▶ **The data**:
□ □ □
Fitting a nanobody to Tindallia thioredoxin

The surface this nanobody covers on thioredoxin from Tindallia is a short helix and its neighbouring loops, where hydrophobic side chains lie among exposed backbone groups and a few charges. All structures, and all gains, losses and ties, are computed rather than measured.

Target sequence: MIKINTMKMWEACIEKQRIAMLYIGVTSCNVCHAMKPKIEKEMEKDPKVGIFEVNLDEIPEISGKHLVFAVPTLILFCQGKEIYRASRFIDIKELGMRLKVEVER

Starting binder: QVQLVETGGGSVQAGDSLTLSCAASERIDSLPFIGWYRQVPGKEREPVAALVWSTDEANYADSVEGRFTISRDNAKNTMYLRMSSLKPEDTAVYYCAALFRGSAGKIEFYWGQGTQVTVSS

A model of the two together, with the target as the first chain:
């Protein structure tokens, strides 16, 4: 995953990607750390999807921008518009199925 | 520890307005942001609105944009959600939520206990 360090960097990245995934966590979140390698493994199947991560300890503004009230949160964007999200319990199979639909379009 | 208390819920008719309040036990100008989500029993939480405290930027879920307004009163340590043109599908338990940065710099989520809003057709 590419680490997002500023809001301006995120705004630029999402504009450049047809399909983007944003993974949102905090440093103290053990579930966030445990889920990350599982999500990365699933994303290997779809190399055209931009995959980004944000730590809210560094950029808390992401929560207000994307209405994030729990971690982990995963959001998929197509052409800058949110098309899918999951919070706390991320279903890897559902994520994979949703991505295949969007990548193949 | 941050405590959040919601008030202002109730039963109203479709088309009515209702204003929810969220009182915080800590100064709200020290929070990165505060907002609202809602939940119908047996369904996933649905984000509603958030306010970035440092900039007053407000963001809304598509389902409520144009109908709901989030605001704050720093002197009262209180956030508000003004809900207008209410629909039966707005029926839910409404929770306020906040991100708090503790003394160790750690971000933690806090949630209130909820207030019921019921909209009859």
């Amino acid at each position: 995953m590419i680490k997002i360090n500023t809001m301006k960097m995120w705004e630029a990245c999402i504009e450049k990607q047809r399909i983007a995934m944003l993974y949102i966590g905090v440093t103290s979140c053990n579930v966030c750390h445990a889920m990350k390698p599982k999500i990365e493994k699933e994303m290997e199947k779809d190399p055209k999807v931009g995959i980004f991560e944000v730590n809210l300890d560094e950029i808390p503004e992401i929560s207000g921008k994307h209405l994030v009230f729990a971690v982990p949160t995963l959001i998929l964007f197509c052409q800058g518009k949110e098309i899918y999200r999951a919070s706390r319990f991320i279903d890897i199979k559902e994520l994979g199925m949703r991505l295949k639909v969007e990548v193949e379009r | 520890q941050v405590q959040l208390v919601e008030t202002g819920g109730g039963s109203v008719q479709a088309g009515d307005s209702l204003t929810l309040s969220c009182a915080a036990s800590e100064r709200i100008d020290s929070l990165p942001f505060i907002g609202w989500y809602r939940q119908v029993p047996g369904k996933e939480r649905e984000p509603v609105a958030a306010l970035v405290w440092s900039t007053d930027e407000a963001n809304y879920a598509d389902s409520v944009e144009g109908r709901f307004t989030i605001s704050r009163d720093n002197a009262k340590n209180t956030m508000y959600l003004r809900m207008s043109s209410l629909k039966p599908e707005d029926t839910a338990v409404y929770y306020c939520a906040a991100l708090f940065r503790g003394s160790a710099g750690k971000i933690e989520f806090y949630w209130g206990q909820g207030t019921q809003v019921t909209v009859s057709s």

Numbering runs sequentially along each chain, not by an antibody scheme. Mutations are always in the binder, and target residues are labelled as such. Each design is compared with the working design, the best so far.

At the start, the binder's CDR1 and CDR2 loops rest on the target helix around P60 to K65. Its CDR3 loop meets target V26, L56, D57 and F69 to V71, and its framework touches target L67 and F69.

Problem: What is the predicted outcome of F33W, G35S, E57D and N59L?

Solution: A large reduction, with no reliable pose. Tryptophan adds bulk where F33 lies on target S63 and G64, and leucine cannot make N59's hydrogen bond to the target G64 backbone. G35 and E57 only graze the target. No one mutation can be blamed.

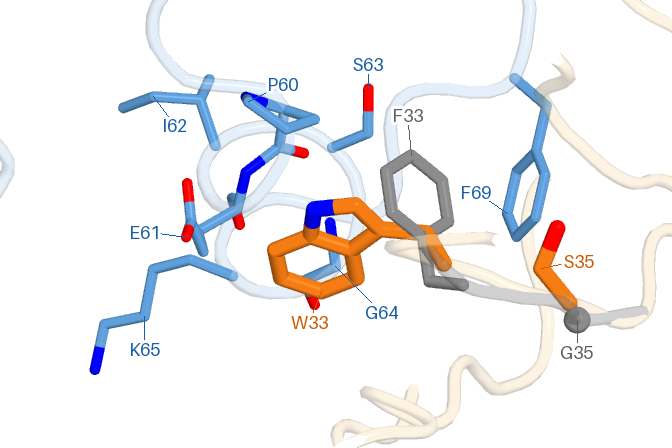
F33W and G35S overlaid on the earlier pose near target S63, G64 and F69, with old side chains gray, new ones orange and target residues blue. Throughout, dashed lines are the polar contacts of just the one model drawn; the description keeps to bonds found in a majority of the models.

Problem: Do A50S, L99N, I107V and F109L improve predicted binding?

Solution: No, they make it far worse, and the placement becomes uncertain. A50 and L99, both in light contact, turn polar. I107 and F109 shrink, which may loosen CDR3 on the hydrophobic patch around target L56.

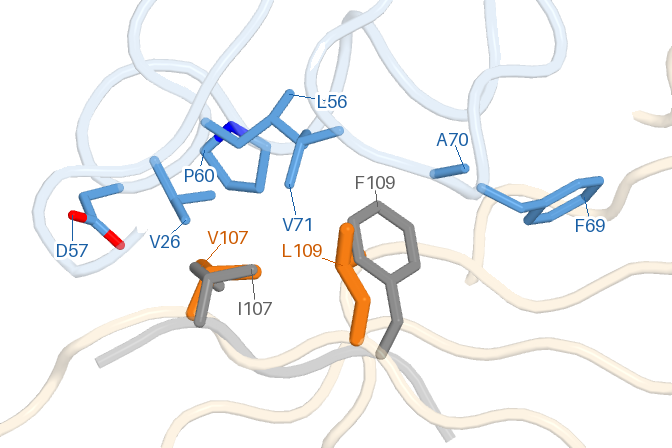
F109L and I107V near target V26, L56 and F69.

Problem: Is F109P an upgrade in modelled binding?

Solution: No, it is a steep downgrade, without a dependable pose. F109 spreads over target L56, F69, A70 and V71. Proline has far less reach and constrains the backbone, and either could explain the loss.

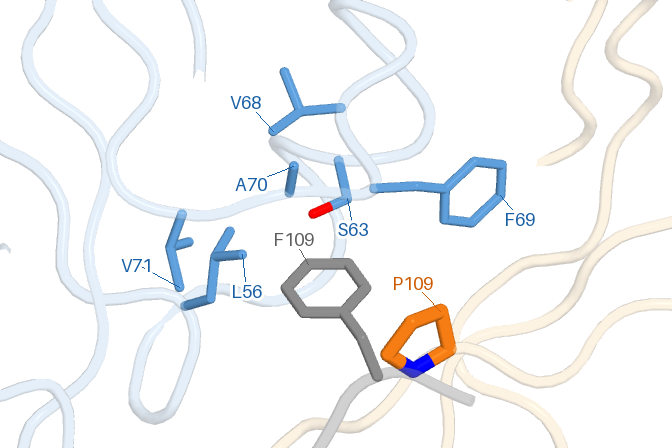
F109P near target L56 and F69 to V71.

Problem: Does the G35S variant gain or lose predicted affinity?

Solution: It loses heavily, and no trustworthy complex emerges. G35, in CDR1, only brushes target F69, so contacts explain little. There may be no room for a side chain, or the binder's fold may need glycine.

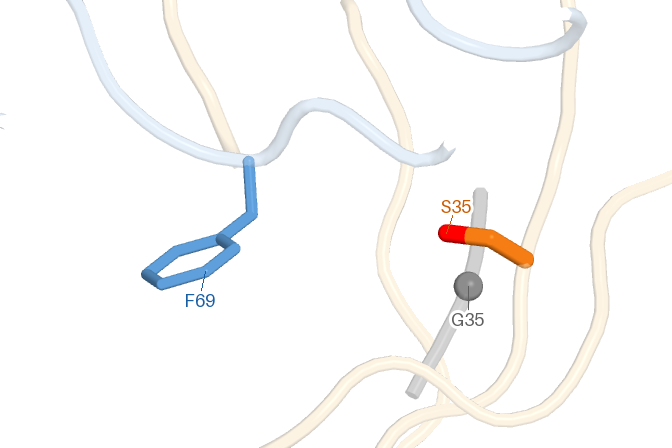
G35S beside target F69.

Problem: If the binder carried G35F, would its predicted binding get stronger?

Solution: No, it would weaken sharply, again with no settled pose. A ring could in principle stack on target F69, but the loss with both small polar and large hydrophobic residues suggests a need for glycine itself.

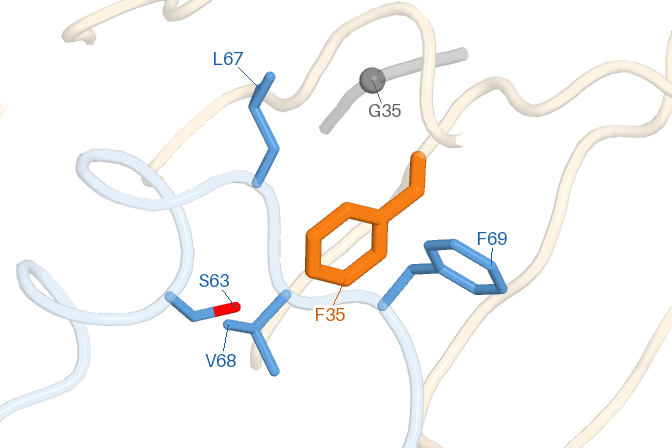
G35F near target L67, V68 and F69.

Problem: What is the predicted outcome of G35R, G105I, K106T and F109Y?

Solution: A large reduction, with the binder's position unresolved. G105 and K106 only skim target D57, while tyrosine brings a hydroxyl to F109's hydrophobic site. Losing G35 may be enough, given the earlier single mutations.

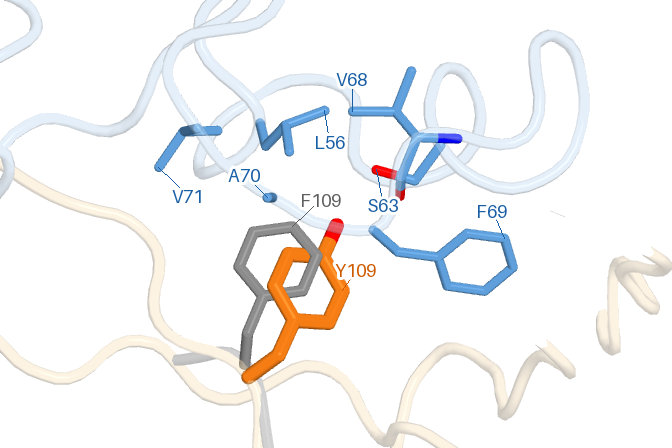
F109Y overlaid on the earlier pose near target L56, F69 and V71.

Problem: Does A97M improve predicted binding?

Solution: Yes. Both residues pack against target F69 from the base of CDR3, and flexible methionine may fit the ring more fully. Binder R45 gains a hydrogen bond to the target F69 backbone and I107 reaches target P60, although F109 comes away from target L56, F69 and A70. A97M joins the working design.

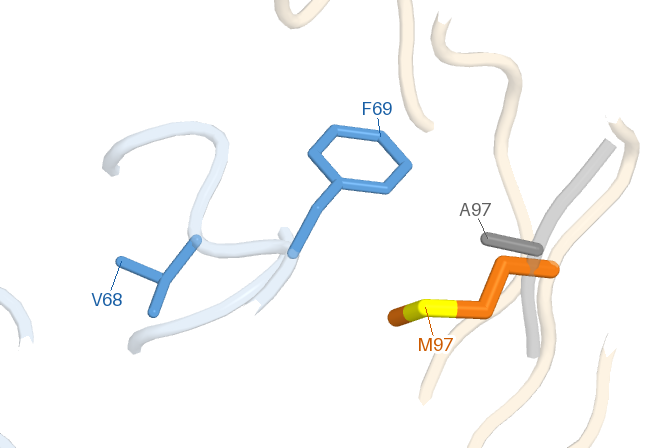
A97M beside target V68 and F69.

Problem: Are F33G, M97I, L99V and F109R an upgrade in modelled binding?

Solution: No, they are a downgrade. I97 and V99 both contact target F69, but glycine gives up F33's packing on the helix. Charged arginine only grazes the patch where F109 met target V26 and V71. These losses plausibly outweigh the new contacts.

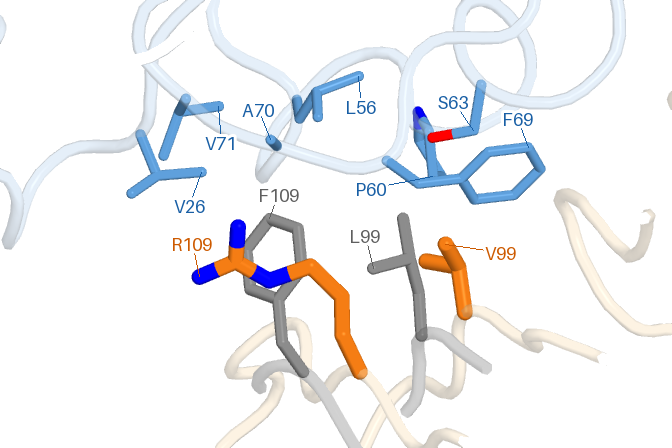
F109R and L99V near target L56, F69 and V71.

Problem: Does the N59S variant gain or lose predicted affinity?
□ □ □
Line for line, output the entries above from the line with "G35F near target L67, V68 and F69." to the line with "Problem: Does A97M improve predicted binding?", both included, and nothing more. Skip pictures.

G35F near target L67, V68 and F69.

Problem: What is the predicted outcome of G35R, G105I, K106T and F109Y?

Solution: A large reduction, with the binder's position unresolved. G105 and K106 only skim target D57, while tyrosine brings a hydroxyl to F109's hydrophobic site. Losing G35 may be enough, given the earlier single mutations.

F109Y overlaid on the earlier pose near target L56, F69 and V71.

Problem: Does A97M improve predicted binding?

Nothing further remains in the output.